It's a corker of a site, very groundbreaking layout and of coure becuase it's Andy it get's ten points! :)
The monotone IE-only version has actually been quite well-recieved in this office, with people preferring it to the colour version. I think it's both a technical and a design achievement, but I'm not sure if serving a fully-functional and attractive design to IE users is perhaps the best way of demonstrating to them that they're using a duff browser...
I was wondering at first why I saw colour in the screenshot but when I ran it in IE (b/c I was using a computer at school and they don't have firefox) I saw a slightly different version. Then when I reached home and saw the coloured version I was just wowed.
Awesome work by Andy. Simply Beautiful.
Great job Andy, it's a joy to explore and a refreshing change from the usual blog layout.
Just awesome. A total inspiration. Not only a nice change from the usual blog layout, but a wonderful implementation of a three column semi-fluid layout.
Is it me, or are the domains mixed up between Malarkey and Stuff and Nonsense? stuffandnonsense.co.uk points to malarkey and malarkey.co.uk points to Stuff and Nonsense. I found that to be very strange. Other than that, I love the new design.
I dunno. I kinda liked his old one better.
While this layout is absolutely stunning on a system with anti-aliasing, it looks like complete crap on a system without it. I hate to see designers following this trend since, really, very few people actually have font-smoothing enabled or available on their machines.
I've yet to look at it on my new mac or at the uni to see what it looks like with Quartz, but I've to agree with Kyle that it looks a bit rough on my Win2k machine without ClearType. Still it doesn't look like crap! Very interesting layout, nice magazine style.
I have to agree with Kyle. When I first looked at this on my WinXP machine I was really bewildered by why people liked it: it looked extremely choppy, disorienting and altogether unprofessional. But I knew that this was Andy Clark, so I wondered. Lo and behold, when I checked it on a Mac at school, I found a beautiful and clever design. But unfortunately, unless I take the time to install something for my home computer, I won't be visiting Malarkey nearly as much.
Love 4:
- colors
- images
- style & charisma
- bw ie version :)
- almost everything else (see bellow)
No love 4:
- pattern in header arrows
- Impact headers... to big and bold so you just cant ignore error in kerning and are too "non smooth" or too blury like pixel font placed on half pixel in flash (with and without cleartype on win machines)

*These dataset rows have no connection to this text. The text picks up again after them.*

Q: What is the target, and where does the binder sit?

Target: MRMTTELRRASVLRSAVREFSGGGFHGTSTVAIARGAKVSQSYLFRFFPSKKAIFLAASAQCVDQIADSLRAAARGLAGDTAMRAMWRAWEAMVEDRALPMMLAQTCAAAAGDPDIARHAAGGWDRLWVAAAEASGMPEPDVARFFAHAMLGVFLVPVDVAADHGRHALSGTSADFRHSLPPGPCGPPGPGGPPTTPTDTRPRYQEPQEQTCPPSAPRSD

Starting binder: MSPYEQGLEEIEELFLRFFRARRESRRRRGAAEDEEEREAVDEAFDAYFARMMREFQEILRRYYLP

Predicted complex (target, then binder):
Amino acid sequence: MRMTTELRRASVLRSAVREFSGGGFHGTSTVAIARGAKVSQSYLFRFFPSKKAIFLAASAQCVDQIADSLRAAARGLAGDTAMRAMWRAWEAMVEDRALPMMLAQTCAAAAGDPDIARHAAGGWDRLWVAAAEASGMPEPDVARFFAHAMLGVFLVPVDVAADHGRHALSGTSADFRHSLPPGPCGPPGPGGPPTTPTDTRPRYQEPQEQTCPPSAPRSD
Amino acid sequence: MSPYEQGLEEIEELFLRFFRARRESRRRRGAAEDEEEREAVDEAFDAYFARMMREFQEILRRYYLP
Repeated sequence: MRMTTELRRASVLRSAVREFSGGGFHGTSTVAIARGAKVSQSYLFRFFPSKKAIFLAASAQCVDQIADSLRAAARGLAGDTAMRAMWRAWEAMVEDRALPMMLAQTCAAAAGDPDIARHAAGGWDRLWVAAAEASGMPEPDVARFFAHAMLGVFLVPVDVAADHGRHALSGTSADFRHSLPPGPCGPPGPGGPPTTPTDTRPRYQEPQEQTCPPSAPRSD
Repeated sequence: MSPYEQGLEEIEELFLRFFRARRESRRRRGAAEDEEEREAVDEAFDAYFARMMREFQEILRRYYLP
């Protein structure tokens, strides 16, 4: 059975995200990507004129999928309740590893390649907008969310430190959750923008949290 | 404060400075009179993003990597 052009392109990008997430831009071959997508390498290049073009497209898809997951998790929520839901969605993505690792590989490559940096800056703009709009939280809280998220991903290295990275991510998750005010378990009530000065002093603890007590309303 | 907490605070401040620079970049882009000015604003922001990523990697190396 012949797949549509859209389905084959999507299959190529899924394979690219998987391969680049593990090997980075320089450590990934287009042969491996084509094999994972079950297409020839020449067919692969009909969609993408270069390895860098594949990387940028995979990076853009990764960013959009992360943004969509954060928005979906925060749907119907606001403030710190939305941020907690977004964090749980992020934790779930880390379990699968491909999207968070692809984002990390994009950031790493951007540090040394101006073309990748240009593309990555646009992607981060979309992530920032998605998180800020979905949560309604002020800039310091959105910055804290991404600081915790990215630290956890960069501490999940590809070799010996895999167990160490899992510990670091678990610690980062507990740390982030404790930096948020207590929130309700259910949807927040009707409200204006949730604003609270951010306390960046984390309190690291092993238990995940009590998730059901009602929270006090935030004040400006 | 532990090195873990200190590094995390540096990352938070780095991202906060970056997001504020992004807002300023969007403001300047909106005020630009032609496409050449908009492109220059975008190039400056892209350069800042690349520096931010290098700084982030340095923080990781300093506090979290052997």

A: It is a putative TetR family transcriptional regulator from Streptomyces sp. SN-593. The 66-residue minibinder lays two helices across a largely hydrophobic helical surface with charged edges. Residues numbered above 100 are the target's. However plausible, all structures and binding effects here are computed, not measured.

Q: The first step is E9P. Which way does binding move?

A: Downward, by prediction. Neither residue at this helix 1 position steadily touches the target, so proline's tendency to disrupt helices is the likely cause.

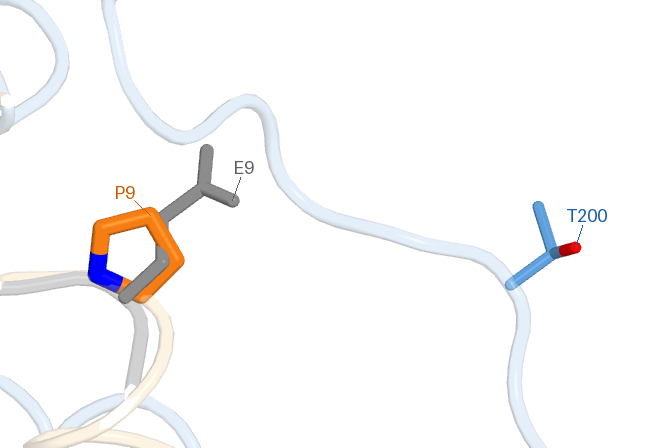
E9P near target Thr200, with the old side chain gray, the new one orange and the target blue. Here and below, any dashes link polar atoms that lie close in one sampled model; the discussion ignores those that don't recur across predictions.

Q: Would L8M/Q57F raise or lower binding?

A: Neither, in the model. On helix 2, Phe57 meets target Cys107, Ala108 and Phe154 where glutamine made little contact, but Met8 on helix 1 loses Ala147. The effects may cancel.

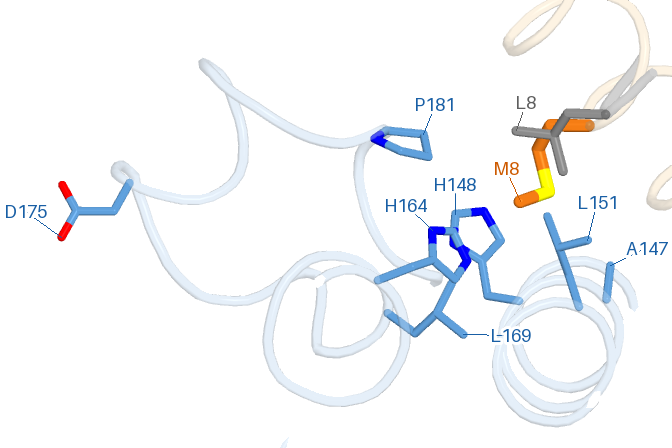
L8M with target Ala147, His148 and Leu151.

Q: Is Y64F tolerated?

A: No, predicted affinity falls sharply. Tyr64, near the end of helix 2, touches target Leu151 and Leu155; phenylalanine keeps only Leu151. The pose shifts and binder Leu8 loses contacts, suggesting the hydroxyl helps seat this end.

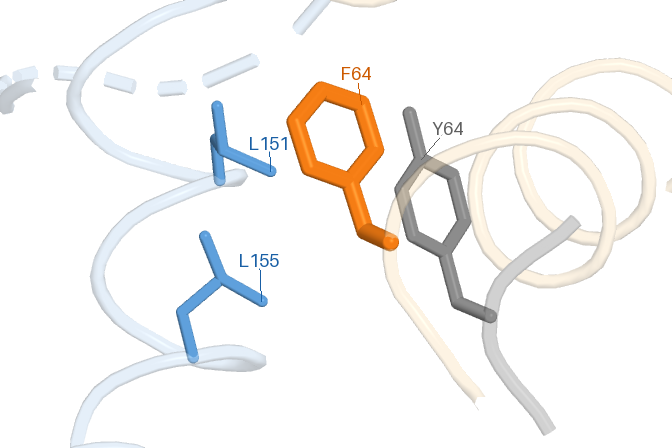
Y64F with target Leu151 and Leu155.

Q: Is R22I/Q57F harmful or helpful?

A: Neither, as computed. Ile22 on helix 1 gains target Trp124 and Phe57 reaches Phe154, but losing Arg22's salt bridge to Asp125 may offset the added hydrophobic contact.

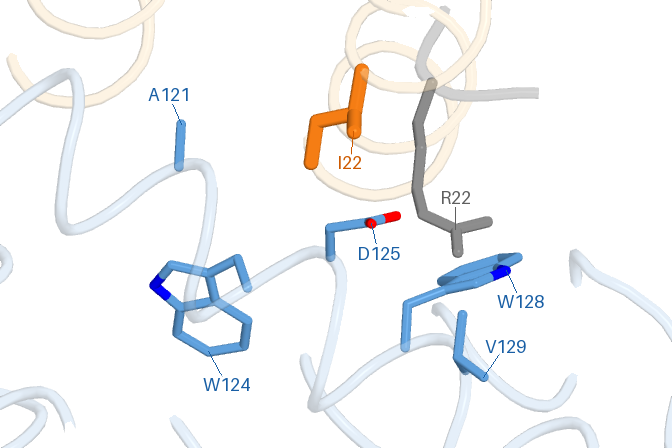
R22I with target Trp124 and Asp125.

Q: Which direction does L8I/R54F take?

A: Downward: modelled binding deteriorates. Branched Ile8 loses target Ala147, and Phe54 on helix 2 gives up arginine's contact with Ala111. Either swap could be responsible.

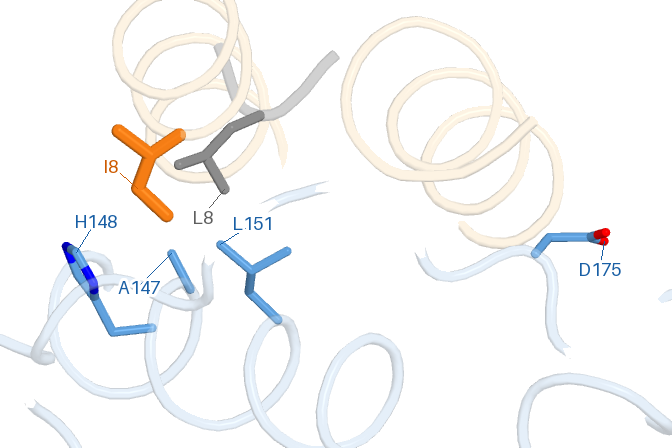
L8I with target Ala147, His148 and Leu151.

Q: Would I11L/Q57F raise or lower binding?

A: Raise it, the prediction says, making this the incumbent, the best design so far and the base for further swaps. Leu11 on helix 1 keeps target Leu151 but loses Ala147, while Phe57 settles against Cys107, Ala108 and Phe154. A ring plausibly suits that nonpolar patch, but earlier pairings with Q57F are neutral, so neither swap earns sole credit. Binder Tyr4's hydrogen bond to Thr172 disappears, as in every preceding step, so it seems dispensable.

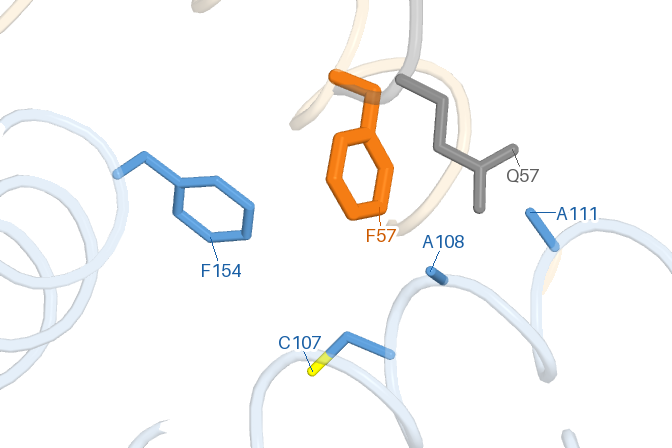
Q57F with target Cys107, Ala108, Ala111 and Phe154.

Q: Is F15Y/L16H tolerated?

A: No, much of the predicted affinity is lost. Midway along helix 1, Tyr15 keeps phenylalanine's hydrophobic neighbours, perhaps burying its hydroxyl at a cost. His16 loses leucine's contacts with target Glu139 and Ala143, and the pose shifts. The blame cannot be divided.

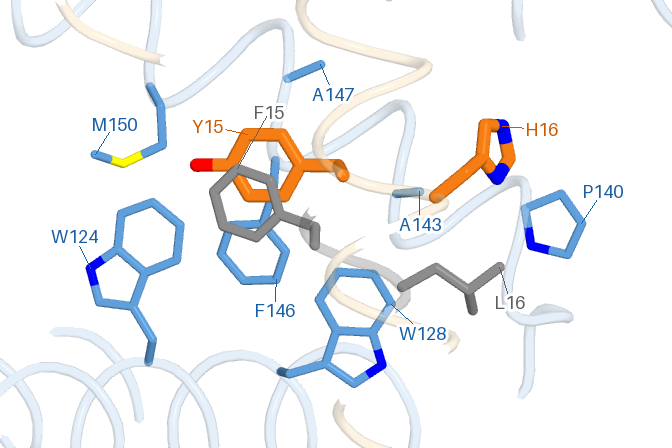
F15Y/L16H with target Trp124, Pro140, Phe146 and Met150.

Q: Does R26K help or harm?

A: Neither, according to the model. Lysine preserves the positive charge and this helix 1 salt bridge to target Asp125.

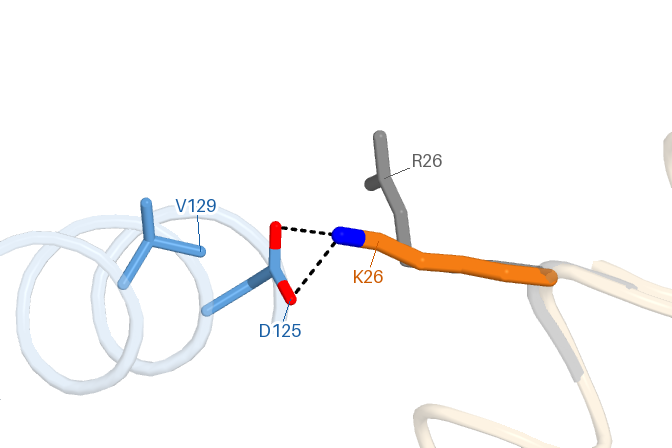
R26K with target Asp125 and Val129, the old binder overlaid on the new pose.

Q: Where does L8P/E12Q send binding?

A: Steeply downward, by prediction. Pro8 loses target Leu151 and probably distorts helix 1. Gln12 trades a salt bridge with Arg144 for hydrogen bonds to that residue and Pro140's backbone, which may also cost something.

- main menu font (that particular little phat pixel font...). I belive that there is a better choice (even in pixel font families).
Cheers!
I want to say a huge thank-you for all the kind comments about my new design. They have been (almost) universally positive and that puts a really big smile on my face.

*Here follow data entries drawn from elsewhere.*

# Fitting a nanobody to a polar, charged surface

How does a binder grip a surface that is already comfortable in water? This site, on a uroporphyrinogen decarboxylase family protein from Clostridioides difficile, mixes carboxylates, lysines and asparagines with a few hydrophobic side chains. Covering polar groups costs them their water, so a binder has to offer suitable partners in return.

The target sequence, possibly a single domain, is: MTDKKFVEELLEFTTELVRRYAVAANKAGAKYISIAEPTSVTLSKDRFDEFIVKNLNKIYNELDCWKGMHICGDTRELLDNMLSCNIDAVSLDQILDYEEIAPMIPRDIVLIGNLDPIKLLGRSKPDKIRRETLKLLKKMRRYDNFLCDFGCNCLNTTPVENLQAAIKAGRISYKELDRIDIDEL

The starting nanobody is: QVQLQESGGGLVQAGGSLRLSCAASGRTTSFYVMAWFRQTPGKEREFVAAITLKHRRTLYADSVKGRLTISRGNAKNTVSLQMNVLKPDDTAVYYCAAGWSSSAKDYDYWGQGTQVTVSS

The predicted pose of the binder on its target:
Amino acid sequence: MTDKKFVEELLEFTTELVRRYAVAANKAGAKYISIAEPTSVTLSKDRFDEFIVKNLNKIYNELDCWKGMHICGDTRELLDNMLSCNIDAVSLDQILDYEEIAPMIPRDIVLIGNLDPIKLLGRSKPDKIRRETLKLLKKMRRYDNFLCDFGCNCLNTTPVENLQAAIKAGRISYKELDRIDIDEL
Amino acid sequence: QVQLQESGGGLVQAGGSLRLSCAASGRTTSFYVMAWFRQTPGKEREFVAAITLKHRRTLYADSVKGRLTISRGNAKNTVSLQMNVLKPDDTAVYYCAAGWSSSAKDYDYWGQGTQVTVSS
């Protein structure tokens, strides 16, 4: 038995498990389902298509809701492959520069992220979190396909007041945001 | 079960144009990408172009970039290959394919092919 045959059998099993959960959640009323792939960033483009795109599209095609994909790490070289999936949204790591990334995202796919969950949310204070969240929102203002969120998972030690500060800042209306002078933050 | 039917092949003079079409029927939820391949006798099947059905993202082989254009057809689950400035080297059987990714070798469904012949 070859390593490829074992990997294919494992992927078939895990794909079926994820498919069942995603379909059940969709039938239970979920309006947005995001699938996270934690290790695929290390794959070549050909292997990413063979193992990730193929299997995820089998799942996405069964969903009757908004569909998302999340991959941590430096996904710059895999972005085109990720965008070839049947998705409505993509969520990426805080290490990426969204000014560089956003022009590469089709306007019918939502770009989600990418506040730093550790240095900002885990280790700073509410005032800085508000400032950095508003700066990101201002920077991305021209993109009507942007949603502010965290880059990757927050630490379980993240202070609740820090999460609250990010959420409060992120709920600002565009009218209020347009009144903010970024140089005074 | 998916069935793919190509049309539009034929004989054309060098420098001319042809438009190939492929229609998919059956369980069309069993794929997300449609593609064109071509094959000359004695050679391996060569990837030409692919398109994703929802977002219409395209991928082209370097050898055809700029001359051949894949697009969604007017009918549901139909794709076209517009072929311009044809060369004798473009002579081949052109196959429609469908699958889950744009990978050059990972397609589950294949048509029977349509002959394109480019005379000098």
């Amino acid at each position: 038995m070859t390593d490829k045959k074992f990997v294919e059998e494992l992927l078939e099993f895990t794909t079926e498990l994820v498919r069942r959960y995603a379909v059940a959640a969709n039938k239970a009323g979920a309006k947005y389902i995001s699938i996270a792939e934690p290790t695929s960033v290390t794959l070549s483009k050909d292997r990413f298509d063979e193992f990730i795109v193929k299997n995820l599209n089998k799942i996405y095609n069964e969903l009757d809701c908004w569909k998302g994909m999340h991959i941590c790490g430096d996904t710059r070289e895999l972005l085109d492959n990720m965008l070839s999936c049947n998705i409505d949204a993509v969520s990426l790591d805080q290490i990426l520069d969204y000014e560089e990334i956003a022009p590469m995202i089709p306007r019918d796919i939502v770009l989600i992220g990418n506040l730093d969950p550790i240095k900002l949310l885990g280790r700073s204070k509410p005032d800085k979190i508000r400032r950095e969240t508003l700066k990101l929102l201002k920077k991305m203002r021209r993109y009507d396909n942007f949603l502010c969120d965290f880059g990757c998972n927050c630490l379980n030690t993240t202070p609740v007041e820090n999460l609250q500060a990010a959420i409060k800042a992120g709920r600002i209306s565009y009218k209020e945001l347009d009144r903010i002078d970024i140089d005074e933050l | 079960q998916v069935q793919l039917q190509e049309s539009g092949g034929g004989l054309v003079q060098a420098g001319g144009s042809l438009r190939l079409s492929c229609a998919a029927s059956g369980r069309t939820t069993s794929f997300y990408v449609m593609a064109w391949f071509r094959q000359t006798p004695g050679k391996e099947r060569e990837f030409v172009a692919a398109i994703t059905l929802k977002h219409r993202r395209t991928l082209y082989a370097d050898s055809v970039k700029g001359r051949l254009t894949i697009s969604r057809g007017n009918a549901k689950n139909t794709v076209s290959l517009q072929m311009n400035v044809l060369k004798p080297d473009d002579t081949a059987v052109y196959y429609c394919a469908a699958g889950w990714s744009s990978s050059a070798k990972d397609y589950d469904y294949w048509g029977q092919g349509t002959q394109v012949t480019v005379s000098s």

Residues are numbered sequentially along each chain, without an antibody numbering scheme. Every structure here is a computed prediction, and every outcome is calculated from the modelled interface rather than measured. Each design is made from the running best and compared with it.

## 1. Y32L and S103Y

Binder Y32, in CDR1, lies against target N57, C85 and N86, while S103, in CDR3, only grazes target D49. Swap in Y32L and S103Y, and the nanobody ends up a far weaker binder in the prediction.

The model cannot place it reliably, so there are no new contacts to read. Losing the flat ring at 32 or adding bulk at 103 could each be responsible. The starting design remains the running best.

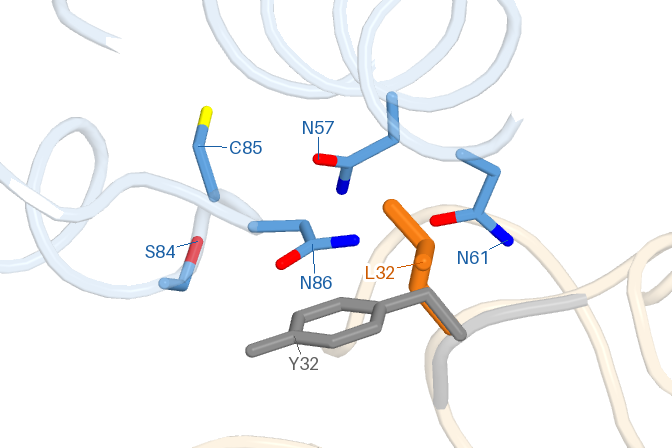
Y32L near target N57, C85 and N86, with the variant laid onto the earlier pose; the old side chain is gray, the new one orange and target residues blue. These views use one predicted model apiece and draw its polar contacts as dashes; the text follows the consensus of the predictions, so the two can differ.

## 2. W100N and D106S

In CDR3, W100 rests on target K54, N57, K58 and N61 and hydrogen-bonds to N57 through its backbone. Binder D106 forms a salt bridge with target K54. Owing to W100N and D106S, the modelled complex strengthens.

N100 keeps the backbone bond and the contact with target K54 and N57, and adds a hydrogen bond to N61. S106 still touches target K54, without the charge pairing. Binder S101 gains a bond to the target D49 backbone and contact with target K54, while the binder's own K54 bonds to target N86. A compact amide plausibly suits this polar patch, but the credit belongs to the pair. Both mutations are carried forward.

After a day of experimentation with both sIFR and image replacement, the site now has shiny, new, graphical Impact headers which I hope you will find less a strain on the eyes. After all, it's legibility which matters on a content based site and I hope that I've struck a reasonable compromise.
The IE Ska design uses plain text Impact, but at a size which appears to work on Windows PCs without ClearType running.
@ Chris Griffin: This should answer your question http://www.stuffandnonsense.co.uk/archives/underpants_over_my_trousers.html
Since I couldn't get the reply page to work for me on Andy's site, I guess I'll post these here. So, to Andy:
1. I love the IE version. (I'm a huge Specials nutcase so...yes. I like it very much.) Ever thought about giving those of us who abhor IE an option of viewing the nice black & white one without having to fire up the browser each time we head to your site?
2. The reply page, for some reason, does not like IE. It was doing strange things like doubling my letters as I typed (which I at first thought was some sort of anti-spam thing) and just other strange breakage. I still had this page open or I would have just opened up your page in Firefox and replied there.
3. My favorite thing about the site though is the little "to top" button at the bottom. That's so handy!
Nice job, sir!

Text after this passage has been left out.